Survival_Analysis.md

Survival analysis focuses on the time until an event of interest occurs, such as death, relapse, or device failure. It accounts for censored data, where the event has not occurred for some subjects during the study period.


1. Key Concepts

  • Survival Time: Time from a defined starting point to the occurrence of the event

  • Censoring: When the exact survival time is unknown (e.g., lost to follow-up)

  • Hazard Function: The instantaneous rate of the event occurring at time t


2. Kaplan-Meier Estimator

Non-parametric method to estimate survival probabilities over time.

# Kaplan-Meier curve in R
library(survival)
km_fit <- survfit(Surv(time, status) ~ group, data = data)
plot(km_fit, xlab = "Time", ylab = "Survival Probability")
  • time: follow-up time

  • status: 1 = event occurred, 0 = censored


3. Log-rank Test

Used to compare survival curves between groups.

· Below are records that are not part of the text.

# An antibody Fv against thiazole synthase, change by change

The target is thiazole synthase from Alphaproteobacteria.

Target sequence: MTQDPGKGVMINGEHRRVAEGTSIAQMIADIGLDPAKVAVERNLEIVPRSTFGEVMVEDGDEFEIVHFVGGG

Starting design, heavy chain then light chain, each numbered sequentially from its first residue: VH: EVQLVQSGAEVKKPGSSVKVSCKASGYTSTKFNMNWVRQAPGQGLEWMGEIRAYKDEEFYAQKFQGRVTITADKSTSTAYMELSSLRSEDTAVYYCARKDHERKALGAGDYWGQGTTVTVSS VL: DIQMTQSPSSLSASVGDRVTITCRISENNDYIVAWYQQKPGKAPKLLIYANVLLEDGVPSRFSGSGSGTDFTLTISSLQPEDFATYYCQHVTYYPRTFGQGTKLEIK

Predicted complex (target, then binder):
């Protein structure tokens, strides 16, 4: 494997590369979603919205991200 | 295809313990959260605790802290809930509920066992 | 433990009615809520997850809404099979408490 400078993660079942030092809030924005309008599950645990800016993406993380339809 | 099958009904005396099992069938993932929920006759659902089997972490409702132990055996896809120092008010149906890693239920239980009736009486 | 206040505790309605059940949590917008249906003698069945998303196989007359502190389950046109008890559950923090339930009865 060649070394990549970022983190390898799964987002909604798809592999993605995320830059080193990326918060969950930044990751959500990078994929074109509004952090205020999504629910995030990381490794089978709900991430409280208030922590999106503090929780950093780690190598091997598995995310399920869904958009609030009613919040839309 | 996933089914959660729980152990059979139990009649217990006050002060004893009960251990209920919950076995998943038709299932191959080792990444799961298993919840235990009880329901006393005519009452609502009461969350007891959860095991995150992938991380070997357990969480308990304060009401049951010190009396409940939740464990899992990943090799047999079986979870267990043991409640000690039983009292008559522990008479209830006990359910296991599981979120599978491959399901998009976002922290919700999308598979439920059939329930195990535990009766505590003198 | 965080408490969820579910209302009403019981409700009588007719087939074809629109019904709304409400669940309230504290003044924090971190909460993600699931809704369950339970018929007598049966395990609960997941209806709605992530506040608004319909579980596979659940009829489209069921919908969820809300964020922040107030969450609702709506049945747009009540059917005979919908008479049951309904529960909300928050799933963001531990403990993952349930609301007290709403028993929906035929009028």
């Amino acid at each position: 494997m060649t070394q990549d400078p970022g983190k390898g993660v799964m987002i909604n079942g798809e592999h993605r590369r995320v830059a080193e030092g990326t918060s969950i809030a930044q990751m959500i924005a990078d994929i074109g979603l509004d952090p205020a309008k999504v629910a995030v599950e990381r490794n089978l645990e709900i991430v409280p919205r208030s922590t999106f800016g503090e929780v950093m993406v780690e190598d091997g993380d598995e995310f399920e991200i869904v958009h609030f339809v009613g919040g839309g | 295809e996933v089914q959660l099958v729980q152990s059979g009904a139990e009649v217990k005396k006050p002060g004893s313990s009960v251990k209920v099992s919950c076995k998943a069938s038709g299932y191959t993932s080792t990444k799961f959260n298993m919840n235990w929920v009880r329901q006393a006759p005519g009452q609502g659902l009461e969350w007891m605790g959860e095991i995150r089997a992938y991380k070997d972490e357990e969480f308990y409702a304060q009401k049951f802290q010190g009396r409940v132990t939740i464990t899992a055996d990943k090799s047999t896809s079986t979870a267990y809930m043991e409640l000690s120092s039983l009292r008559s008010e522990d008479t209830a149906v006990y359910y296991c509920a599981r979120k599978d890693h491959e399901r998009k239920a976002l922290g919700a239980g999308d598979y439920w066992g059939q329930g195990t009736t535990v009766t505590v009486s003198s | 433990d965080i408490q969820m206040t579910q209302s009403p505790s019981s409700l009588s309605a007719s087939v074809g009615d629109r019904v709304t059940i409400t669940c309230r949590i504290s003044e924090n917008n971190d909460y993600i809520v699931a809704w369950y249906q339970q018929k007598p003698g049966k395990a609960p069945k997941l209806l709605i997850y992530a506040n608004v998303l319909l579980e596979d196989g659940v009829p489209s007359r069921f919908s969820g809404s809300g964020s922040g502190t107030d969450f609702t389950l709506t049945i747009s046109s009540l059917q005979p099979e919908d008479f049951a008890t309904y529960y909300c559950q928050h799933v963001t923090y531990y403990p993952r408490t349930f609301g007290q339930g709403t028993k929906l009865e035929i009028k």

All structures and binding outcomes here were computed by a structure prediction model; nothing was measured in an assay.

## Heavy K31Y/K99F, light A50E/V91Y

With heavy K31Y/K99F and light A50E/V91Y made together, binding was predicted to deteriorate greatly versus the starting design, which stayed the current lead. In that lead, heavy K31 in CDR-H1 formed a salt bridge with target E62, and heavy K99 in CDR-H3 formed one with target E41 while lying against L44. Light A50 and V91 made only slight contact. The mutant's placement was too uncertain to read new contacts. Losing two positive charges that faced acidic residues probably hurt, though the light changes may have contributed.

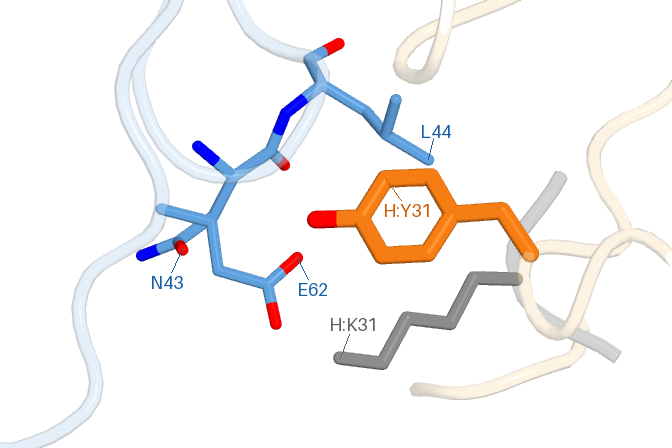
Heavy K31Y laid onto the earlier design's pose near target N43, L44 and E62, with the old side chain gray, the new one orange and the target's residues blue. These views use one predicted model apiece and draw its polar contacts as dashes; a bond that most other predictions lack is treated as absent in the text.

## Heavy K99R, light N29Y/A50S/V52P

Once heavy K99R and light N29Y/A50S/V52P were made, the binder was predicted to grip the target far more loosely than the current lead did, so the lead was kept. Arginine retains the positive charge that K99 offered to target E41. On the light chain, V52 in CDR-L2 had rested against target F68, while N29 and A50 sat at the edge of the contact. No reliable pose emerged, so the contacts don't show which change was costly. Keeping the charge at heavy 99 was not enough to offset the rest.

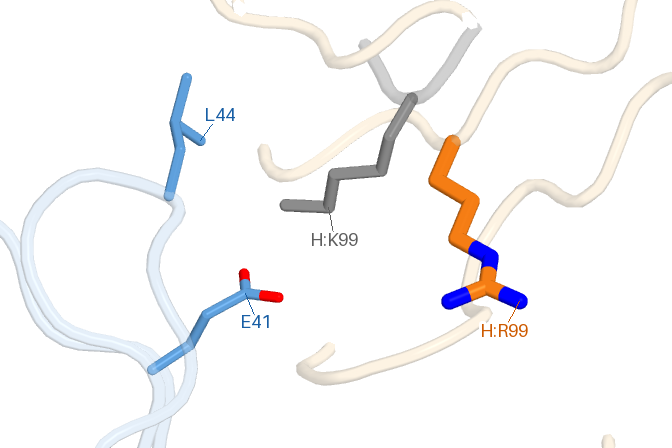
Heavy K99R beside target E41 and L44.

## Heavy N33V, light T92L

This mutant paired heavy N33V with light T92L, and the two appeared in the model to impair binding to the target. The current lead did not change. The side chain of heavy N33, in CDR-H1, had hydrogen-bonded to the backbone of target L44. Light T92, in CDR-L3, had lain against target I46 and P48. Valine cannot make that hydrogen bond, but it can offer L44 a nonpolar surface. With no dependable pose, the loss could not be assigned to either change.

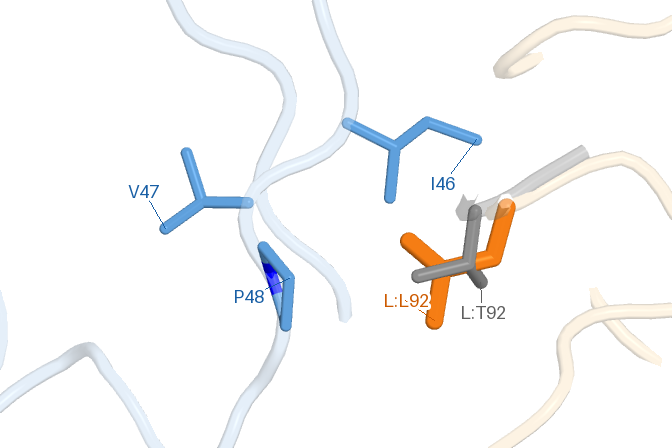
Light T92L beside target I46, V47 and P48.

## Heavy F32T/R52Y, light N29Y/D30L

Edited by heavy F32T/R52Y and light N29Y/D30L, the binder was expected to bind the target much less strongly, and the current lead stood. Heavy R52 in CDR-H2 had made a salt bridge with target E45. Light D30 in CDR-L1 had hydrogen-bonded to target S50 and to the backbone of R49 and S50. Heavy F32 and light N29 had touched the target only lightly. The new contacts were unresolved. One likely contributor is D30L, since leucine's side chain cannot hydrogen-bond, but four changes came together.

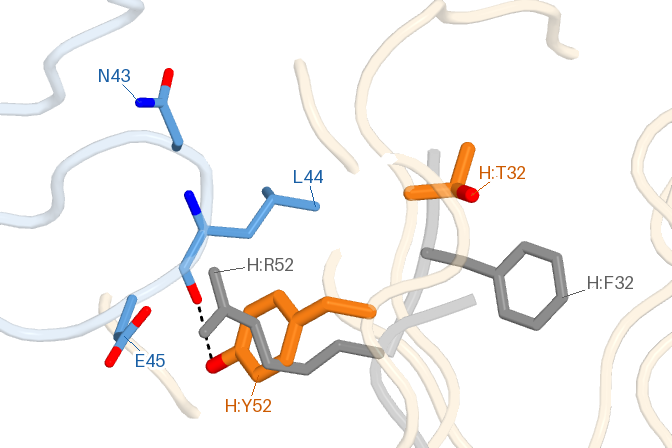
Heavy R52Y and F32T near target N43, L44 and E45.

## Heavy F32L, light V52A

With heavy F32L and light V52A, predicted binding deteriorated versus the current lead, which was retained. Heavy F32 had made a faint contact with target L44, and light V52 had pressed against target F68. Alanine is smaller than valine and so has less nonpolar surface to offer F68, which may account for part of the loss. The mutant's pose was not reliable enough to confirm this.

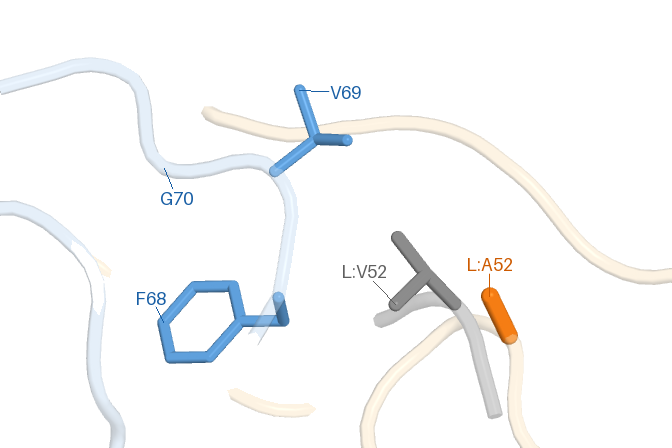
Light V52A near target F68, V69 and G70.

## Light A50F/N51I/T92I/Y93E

survdiff(Surv(time, status) ~ group, data = data)

4. Cox Proportional Hazards Model

Semi-parametric model that estimates hazard ratios while adjusting for covariates.

Model

[ h(t|X) = h_0(t) \cdot \exp(\beta_1 X_1 + \beta_2 X_2 + \cdots + \beta_k X_k) ]

cox_model <- coxph(Surv(time, status) ~ age + sex + treatment, data = data)
summary(cox_model)

Assumptions

  • Proportional hazards: the ratio of hazards is constant over time

  • Linearity in log-hazard


5. Visualization

  • Kaplan-Meier plots for survival function

  • Forest plots for hazard ratios


6. Summary

Survival analysis is essential for time-to-event data. Use Kaplan-Meier for visualization, log-rank test for group comparison, and Cox models for multivariable adjustment.